Quoiqu’en pensent les nombreux peintres qui se sont rassasiés du sujet, il n’est pas question de cuisine dans le texte évangélique mais de « service » (diaconie). Précédant le récit, la parabole du bon Samaritain a détaillé ce que pouvait être le service envers son prochain, bien au-delà des questions de cuisine.

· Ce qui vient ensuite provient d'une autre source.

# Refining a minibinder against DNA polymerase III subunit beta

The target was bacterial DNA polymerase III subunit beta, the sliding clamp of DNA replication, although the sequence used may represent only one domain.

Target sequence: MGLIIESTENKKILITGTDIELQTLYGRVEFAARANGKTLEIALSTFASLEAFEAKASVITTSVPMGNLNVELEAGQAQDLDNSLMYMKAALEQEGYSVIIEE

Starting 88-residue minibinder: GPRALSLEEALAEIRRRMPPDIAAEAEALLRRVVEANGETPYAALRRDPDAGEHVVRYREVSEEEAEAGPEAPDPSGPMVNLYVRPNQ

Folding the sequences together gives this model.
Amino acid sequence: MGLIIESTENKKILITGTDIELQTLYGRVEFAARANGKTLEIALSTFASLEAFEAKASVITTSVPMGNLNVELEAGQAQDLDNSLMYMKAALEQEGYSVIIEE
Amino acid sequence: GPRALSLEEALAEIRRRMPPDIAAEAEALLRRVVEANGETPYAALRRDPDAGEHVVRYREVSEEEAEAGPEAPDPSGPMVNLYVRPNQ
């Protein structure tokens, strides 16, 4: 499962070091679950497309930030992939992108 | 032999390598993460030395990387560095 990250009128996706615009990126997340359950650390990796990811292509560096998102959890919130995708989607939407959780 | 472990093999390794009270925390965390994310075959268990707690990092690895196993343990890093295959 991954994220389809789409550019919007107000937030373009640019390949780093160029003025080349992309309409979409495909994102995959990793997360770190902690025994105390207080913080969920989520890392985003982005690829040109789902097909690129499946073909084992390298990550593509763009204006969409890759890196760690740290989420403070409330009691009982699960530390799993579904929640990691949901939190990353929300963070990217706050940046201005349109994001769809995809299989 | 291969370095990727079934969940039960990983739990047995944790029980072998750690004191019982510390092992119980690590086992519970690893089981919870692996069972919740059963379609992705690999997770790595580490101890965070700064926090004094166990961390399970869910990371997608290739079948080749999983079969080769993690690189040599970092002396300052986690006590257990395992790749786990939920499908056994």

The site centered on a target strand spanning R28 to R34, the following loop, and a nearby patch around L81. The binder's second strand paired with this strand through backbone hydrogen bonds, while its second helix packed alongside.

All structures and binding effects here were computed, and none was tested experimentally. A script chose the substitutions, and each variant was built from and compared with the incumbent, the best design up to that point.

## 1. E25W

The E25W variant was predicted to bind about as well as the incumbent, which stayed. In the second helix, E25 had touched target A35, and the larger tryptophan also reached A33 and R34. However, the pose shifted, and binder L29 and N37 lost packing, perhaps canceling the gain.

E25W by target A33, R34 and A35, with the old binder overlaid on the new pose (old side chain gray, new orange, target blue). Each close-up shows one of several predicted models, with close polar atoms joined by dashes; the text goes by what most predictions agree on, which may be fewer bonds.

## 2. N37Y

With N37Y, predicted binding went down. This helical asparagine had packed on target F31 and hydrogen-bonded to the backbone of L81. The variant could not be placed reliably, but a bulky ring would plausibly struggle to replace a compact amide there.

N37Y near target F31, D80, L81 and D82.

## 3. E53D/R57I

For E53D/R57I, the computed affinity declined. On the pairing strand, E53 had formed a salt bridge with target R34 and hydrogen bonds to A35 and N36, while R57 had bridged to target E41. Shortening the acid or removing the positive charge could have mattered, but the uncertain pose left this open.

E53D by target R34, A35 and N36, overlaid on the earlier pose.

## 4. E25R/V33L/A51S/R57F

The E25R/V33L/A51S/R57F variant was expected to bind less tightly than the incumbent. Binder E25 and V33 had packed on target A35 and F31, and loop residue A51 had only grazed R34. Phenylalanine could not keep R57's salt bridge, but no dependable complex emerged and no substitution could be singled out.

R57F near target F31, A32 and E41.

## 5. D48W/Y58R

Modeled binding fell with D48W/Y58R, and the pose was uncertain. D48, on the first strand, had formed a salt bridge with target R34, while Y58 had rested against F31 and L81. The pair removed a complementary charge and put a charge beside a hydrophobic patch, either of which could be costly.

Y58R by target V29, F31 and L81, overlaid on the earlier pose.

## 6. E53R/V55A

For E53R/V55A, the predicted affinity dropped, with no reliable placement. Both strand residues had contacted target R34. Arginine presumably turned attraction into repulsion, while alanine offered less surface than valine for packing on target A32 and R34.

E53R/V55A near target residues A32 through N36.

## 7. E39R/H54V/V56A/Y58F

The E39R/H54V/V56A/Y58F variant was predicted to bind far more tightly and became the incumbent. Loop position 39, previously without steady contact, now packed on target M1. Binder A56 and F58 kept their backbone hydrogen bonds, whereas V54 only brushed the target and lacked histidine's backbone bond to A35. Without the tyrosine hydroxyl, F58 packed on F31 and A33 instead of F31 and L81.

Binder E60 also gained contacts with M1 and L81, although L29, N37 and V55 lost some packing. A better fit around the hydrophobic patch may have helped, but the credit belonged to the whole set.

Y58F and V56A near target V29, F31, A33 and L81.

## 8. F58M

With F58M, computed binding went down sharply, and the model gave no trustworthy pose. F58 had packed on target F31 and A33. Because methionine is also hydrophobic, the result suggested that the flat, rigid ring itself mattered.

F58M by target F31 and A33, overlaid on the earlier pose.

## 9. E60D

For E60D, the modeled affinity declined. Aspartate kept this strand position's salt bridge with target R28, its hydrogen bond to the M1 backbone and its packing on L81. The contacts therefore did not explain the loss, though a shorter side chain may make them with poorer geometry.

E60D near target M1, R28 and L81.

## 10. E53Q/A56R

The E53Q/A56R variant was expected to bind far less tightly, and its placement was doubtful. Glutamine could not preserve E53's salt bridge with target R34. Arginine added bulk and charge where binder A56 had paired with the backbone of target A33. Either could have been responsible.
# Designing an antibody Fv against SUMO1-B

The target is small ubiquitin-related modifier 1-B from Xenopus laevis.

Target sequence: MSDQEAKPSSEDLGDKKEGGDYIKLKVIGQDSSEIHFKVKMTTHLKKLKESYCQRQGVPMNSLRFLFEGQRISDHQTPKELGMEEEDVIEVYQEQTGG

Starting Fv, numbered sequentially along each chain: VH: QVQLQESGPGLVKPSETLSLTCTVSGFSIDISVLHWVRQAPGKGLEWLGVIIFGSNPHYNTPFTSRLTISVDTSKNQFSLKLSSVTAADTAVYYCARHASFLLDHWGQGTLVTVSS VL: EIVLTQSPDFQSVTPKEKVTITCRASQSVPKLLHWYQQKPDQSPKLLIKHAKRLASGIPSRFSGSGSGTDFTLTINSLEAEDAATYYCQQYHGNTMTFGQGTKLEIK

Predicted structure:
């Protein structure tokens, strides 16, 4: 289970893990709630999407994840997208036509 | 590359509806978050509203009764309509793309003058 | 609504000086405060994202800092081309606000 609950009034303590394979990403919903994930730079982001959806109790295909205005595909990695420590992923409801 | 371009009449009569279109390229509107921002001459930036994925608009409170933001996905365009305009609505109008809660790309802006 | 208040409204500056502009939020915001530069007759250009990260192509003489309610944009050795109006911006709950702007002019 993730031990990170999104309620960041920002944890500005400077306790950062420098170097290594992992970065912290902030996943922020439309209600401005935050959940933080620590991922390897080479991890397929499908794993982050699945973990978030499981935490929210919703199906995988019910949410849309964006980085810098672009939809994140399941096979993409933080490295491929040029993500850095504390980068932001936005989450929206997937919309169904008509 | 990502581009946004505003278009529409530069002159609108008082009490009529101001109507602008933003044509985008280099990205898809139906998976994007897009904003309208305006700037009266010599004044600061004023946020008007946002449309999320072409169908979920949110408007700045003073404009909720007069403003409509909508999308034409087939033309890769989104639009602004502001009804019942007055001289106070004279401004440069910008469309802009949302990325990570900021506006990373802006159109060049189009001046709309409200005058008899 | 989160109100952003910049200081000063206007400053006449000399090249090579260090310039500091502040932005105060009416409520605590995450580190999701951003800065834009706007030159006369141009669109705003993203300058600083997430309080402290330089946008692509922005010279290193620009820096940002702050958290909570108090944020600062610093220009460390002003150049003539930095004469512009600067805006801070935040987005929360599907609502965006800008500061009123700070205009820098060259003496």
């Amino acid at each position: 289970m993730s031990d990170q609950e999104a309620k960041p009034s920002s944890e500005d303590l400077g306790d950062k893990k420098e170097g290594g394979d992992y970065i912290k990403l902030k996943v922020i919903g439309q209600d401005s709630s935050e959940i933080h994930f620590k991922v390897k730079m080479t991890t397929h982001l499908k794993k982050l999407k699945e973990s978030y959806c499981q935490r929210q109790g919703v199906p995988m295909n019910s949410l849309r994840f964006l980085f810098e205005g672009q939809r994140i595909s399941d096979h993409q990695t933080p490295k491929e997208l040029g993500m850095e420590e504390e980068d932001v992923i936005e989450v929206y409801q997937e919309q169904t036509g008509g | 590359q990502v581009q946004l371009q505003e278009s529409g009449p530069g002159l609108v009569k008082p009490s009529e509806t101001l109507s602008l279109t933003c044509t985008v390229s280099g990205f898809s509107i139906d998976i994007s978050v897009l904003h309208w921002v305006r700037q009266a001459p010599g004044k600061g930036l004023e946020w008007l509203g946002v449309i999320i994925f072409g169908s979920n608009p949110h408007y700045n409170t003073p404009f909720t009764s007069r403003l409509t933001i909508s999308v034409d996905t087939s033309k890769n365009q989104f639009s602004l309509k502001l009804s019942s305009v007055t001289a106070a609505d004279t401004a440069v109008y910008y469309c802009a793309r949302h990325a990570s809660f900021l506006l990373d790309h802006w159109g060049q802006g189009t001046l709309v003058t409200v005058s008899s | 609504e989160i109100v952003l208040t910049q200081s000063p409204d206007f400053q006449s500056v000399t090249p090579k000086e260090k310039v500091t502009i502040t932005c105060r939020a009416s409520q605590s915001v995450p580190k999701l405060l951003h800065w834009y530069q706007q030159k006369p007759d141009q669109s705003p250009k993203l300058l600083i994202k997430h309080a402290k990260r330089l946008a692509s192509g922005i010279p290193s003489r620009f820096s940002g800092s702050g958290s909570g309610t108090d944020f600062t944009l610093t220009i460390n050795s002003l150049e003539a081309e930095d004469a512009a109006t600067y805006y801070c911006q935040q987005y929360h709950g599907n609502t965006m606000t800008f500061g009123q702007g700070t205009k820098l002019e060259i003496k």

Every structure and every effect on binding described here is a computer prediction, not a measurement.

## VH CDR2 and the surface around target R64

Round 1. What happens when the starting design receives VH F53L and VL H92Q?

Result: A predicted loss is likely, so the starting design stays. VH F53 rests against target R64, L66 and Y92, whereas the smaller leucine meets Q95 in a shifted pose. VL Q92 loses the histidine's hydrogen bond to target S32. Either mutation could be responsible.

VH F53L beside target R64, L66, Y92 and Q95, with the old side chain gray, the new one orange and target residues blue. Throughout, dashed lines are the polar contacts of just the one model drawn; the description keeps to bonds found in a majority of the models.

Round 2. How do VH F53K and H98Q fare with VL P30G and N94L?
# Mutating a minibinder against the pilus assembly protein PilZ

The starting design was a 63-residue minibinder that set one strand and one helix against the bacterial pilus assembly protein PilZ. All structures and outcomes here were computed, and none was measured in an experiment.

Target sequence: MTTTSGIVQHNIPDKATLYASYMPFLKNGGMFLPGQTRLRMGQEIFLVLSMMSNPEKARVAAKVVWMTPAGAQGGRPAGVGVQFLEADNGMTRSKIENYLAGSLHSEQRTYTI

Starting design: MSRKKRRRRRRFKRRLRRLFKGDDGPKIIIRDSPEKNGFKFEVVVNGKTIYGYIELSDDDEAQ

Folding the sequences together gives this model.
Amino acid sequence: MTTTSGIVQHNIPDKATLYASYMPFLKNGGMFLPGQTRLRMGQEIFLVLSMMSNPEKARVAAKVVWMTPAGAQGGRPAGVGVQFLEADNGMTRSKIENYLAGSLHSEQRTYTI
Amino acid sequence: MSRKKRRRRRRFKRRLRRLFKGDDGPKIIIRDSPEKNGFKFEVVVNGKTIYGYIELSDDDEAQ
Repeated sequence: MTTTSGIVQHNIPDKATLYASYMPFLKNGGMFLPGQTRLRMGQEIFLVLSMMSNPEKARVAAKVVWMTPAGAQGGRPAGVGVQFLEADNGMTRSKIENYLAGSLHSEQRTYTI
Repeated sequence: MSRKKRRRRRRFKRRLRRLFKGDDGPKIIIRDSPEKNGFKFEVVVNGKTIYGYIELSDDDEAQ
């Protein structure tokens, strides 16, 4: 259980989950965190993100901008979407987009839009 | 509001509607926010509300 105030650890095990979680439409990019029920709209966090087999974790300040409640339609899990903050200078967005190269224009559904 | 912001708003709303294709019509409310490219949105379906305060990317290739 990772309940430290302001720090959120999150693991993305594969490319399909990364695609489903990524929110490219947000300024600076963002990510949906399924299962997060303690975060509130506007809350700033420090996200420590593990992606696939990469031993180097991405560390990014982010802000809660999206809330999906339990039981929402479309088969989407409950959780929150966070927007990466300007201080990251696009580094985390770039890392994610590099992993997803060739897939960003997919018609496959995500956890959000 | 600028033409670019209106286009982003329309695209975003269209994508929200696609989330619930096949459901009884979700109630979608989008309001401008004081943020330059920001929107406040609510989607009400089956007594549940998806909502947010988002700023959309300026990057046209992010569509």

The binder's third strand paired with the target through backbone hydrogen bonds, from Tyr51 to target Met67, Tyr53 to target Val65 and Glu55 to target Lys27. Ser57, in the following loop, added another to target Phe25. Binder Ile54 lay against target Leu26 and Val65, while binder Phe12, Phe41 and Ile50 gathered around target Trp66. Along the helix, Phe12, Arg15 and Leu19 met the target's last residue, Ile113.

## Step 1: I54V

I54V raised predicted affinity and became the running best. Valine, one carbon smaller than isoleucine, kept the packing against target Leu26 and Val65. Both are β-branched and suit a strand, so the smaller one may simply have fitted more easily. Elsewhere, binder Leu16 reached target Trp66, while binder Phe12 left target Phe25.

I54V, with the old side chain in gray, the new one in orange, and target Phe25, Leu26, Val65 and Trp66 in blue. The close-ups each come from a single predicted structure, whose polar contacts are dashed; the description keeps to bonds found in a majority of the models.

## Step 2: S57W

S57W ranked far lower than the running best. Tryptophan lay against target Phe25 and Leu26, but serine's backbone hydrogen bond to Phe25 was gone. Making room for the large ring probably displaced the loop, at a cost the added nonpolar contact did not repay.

Marthe reçoit Jésus entré seul – les disciples restent en dehors – sans la moindre présence masculine, au rebours de toutes les conventions sociales de l’époque. Cela suggère une relation déjà ancienne avec Marthe, à l’image de ces femmes aisées qui ont soutenu le ministère du Christ. Marthe, une disciple à part entière?
Comment servir Dieu ?
La relation fraternelle et sororelle est souvent conflictuelle dans la Bible : Caïn et Abel, Jacob et Esaü, Joseph et ses frères, mais aussi Léa et Rachel, qui durent partager un même mari, Jacob. Dans le cas de Marthe et de Marie, on sent une même volonté de plaire à Dieu mais par des voies différentes. On sait, dans le cas de Caïn, à quelle extrémité l’a conduit la préférence de Dieu pour les offrandes d’Abel. Cette référence donne une touche d’anxiété au récit de Luc qui pose cette question infinie : mon attitude est-elle celle qui assurera mon salut?
Saint Jérôme traduit dans la Vulgate latine la réponse de Jésus : Marie a choisi la meilleure part, interprétant librement la bonne part du texte grec, fixant ainsi durablement dans le catholicisme la supériorité de la foi contemplative sur la foi engagée dans l’action. D’autres Pères de l’Église ont réhabilité l’attitude de Marthe, peut-être aussi pour mieux cantonner les femmes dans des rôles dictés par le patriarcat ecclésial… Mais Jésus n’a pas reproché l’activisme de Marthe, mais en a seulement et gentiment souligné le risque de débordement. Était-ce à ses yeux la « bonne part » de Marthe, comme Marie avait choisi la sienne, celle qui lui ressemblait ?
Rien n’est dit des réactions des deux sœurs. Mais l’Évangile de Jean nous les montrera, unies et solidaires dans la détresse de la mort de leur frère Lazare. Et là, la plus croyante n’est pas celle… (Jn 11, 27)
Cet article s’est nourri du cycle de Théovie consacré aux femmes du Nouveau Testament.